TASK REQUIREMENTS: The lines wanted are those in the data below that include "than".

GIVEN INFORMATION:
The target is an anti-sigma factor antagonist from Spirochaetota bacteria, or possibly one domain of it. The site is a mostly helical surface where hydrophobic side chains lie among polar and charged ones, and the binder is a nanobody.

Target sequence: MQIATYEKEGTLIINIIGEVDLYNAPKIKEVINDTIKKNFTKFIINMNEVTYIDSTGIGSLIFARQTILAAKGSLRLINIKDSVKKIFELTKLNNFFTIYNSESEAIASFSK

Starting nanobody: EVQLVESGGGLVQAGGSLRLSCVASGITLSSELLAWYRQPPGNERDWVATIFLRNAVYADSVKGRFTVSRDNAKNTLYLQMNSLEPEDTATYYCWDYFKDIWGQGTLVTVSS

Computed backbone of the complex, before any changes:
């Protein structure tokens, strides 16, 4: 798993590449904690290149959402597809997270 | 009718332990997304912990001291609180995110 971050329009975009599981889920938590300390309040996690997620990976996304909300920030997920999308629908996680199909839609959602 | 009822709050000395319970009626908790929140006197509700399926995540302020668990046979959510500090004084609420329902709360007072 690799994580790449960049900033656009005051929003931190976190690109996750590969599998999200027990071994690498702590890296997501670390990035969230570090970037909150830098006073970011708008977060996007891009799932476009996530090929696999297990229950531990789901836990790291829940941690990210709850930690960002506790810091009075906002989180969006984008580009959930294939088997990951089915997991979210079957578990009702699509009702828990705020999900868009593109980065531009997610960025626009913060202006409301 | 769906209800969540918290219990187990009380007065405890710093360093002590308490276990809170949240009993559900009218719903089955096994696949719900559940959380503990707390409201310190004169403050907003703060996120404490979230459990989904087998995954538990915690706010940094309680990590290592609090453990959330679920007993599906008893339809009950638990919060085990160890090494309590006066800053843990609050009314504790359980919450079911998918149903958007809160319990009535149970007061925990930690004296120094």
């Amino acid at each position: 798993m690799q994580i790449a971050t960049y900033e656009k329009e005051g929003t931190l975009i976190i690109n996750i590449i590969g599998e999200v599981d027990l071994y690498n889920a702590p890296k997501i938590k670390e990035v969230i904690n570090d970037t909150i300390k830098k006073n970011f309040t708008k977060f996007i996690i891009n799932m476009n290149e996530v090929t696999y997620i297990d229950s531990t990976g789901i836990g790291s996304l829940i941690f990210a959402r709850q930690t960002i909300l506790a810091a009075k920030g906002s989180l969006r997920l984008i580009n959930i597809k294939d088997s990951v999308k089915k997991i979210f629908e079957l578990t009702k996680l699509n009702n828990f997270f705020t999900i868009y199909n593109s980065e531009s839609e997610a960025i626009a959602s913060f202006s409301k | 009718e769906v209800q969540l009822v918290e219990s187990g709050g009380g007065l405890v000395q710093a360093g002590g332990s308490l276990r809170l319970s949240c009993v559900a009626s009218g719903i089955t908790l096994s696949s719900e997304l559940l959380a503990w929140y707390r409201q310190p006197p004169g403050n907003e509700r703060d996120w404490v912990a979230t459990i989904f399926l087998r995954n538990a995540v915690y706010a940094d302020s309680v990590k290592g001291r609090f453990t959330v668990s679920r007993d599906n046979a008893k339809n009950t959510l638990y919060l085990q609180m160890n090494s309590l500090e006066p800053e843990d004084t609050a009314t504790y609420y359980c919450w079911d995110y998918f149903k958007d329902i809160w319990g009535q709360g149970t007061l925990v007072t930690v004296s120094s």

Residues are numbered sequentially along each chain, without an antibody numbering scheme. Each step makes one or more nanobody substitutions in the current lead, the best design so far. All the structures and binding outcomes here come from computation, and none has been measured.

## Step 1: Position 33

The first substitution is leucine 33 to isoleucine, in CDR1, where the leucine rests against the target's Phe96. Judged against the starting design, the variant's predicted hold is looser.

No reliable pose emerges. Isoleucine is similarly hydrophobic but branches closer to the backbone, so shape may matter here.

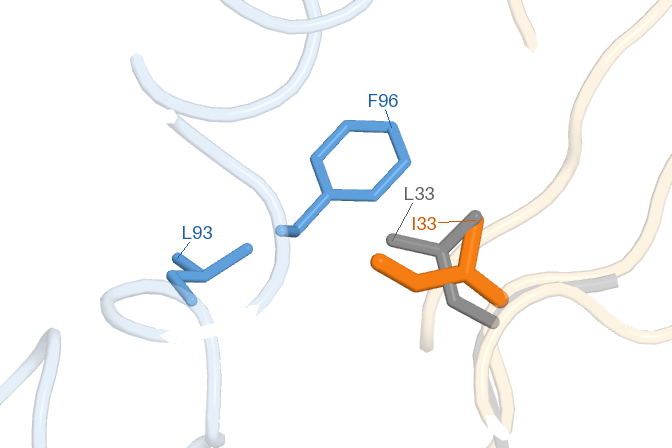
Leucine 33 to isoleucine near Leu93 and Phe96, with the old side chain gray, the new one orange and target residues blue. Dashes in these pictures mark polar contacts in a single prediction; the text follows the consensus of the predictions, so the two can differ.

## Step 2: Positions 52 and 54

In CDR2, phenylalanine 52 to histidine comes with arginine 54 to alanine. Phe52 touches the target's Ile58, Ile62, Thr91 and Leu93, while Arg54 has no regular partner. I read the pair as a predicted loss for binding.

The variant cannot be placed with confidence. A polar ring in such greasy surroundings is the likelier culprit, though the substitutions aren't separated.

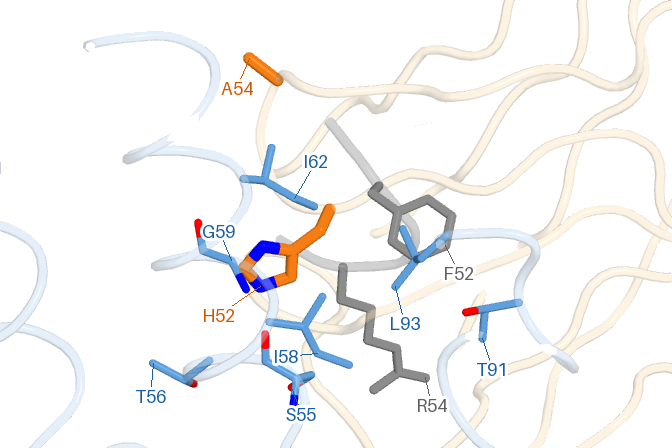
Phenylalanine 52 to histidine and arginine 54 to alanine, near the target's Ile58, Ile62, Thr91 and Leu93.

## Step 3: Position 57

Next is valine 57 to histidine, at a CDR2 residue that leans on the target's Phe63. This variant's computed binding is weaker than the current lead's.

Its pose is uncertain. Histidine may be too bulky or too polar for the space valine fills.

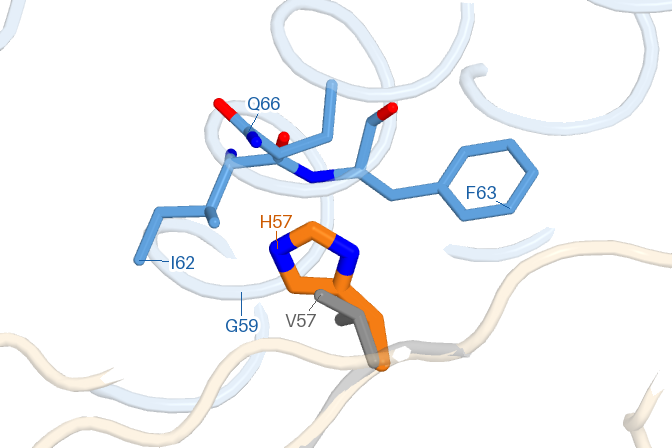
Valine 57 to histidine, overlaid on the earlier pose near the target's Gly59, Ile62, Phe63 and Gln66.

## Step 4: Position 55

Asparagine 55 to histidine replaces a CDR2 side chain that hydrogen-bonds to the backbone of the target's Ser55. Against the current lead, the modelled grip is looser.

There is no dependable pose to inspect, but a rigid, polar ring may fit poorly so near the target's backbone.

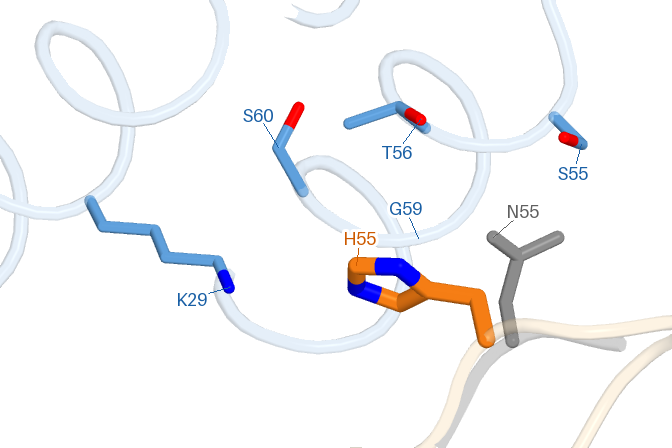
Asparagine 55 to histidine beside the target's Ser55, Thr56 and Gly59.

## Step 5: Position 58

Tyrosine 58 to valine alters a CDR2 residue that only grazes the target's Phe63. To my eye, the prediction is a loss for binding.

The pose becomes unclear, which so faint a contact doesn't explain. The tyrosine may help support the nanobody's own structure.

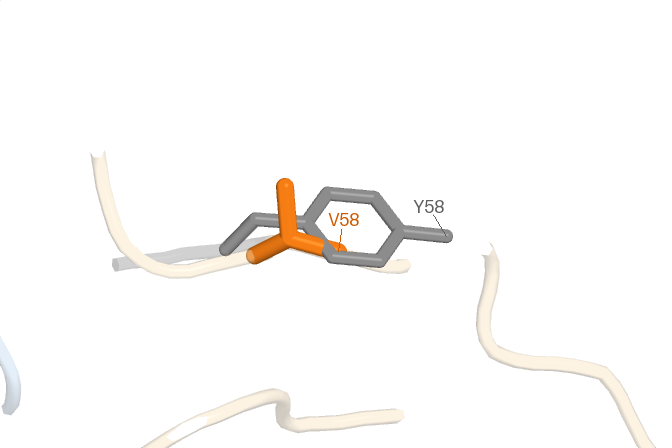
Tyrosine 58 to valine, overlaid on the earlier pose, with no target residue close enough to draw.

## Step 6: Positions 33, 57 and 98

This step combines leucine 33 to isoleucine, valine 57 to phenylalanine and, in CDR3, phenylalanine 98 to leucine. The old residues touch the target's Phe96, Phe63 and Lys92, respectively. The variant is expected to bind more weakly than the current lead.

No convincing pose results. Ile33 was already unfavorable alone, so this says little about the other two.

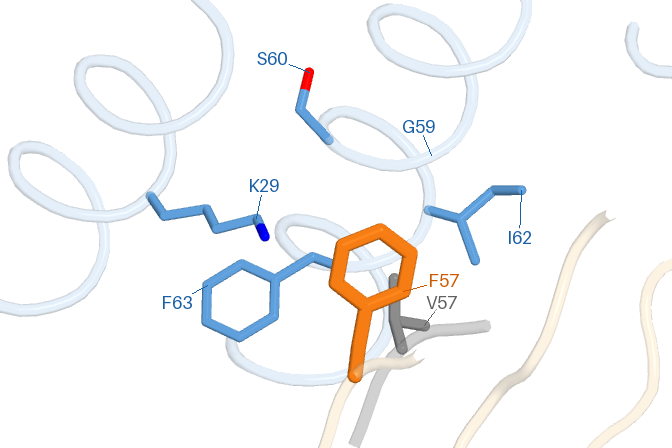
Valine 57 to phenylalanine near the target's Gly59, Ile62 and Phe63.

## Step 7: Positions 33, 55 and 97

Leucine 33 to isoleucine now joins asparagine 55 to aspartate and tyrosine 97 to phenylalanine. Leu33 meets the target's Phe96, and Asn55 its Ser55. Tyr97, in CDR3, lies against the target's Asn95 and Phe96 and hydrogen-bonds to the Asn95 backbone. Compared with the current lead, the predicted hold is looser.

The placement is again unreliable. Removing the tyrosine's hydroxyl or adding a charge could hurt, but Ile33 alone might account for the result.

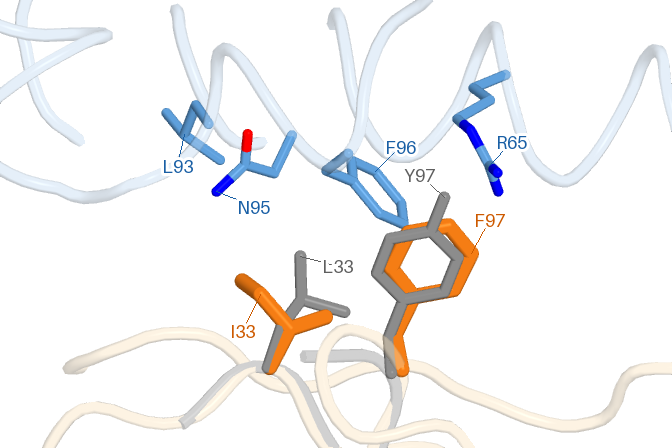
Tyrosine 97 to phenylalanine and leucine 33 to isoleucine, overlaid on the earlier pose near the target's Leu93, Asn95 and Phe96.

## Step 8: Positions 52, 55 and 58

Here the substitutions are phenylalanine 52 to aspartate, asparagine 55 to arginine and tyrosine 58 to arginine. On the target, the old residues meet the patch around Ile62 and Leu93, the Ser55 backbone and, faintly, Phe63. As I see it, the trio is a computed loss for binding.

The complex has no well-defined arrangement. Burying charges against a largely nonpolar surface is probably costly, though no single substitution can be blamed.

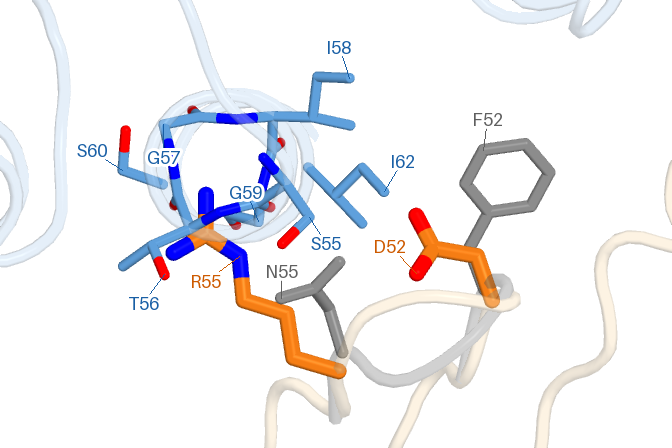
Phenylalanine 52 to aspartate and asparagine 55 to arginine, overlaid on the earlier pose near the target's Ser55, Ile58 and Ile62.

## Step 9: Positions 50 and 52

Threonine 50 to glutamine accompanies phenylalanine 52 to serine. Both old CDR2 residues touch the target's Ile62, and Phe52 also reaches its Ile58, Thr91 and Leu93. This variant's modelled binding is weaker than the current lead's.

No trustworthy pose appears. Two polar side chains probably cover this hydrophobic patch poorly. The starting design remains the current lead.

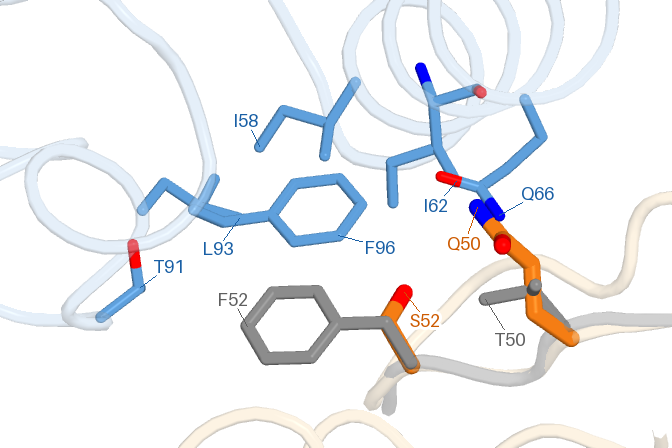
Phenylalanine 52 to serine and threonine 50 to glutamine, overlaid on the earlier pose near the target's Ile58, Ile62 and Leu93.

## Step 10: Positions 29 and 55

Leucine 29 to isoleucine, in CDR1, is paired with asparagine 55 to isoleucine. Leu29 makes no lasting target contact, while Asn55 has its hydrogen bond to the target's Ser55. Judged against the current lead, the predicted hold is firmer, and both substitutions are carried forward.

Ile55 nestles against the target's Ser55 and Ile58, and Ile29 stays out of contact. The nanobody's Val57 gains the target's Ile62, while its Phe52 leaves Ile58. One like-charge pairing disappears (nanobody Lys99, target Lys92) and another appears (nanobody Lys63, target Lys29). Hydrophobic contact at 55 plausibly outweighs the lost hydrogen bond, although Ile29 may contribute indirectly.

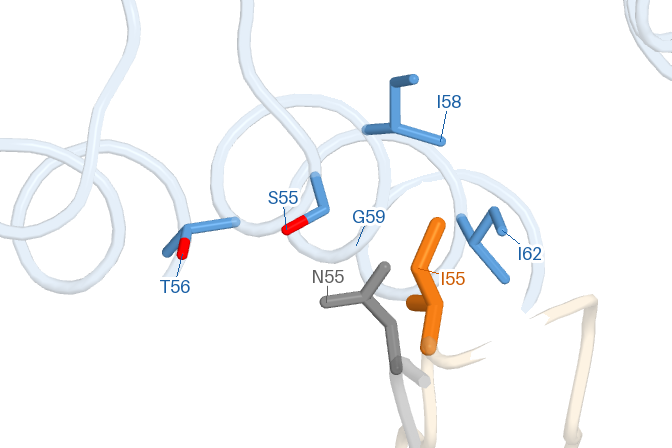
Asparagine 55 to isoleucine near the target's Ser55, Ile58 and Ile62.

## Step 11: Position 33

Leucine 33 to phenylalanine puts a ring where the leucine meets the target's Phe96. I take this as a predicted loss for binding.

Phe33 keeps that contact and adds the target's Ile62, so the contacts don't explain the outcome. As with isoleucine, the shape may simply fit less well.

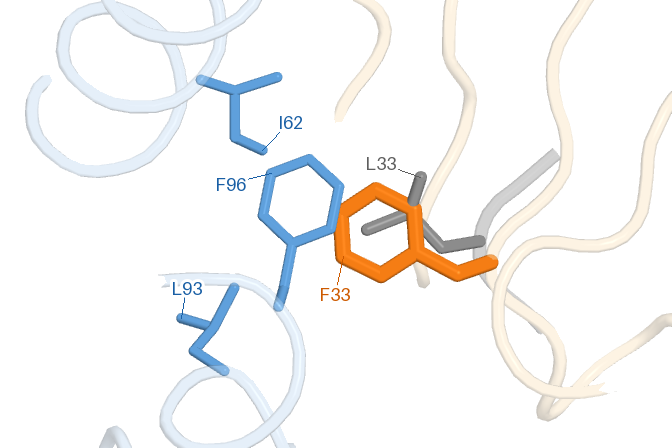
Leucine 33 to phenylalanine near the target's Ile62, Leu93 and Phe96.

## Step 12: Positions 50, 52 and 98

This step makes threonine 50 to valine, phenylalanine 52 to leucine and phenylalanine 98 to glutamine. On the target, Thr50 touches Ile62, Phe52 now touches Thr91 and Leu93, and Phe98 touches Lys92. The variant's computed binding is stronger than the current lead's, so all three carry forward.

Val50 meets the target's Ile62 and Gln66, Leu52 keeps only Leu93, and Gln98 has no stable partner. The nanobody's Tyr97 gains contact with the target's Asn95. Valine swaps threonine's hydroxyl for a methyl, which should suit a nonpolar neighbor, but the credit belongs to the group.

WRITTEN SOLUTION:
Next is valine 57 to histidine, at a CDR2 residue that leans on the target's Phe63. This variant's computed binding is weaker than the current lead's.
This step combines leucine 33 to isoleucine, valine 57 to phenylalanine and, in CDR3, phenylalanine 98 to leucine. The old residues touch the target's Phe96, Phe63 and Lys92, respectively. The variant is expected to bind more weakly than the current lead.
Threonine 50 to glutamine accompanies phenylalanine 52 to serine. Both old CDR2 residues touch the target's Ile62, and Phe52 also reaches its Ile58, Thr91 and Leu93. This variant's modelled binding is weaker than the current lead's.
This step makes threonine 50 to valine, phenylalanine 52 to leucine and phenylalanine 98 to glutamine. On the target, Thr50 touches Ile62, Phe52 now touches Thr91 and Leu93, and Phe98 touches Lys92. The variant's computed binding is stronger than the current lead's, so all three carry forward.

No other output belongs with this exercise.